TASK MATERIAL: Begin

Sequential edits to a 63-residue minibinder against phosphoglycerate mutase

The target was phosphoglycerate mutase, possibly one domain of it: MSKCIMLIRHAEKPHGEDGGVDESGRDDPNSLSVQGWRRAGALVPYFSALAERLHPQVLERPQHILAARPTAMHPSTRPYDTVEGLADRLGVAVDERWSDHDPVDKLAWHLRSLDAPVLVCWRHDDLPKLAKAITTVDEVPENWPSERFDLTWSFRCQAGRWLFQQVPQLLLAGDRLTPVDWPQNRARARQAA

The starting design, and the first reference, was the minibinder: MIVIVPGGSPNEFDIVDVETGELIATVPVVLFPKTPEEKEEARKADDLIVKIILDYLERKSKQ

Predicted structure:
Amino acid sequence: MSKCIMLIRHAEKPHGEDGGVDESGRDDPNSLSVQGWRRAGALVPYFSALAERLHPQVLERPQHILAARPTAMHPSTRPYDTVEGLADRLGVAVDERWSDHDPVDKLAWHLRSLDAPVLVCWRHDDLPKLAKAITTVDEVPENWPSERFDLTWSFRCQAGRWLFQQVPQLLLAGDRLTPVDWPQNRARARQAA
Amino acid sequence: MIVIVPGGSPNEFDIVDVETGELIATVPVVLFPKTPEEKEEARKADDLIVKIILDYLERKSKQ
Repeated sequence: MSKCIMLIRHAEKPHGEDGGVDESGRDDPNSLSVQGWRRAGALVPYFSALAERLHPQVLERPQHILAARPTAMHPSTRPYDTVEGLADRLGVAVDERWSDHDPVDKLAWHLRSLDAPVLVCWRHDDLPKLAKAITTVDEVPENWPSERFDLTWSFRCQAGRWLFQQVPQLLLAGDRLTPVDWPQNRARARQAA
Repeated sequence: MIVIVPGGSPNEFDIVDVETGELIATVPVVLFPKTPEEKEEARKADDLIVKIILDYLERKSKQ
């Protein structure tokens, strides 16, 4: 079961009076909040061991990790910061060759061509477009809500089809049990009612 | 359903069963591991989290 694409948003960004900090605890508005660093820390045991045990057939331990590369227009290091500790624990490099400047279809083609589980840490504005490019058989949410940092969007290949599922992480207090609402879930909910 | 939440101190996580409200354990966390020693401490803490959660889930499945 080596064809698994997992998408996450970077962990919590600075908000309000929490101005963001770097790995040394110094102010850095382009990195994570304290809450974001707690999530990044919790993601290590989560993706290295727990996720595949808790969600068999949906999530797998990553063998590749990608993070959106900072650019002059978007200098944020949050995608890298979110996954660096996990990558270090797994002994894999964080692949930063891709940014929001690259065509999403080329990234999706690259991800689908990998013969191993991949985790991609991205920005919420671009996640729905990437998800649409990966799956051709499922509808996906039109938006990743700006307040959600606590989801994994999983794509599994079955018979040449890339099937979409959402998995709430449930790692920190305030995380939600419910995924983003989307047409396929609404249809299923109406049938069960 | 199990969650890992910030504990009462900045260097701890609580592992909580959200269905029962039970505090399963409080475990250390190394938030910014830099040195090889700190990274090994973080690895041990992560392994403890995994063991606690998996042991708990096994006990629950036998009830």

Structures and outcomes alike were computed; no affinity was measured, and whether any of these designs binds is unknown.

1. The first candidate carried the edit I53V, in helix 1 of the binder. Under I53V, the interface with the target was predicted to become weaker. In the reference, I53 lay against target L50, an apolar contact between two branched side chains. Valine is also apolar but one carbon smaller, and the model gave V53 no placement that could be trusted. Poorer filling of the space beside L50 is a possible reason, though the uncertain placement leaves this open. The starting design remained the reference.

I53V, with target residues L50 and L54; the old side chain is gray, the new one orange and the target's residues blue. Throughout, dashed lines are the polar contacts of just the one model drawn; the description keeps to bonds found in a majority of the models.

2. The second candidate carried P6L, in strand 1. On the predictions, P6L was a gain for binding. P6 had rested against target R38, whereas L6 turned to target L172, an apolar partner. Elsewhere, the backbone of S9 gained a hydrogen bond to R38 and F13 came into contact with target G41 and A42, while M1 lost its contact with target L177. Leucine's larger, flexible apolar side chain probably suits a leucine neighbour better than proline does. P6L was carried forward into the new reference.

TASK MATERIAL: End

All lines of the records above that contain the word "minibinder" are to be copied out.

## [RESULT FOR THIS TASK]
Sequential edits to a 63-residue minibinder against phosphoglycerate mutase
The starting design, and the first reference, was the minibinder: MIVIVPGGSPNEFDIVDVETGELIATVPVVLFPKTPEEKEEARKADDLIVKIILDYLERKSKQ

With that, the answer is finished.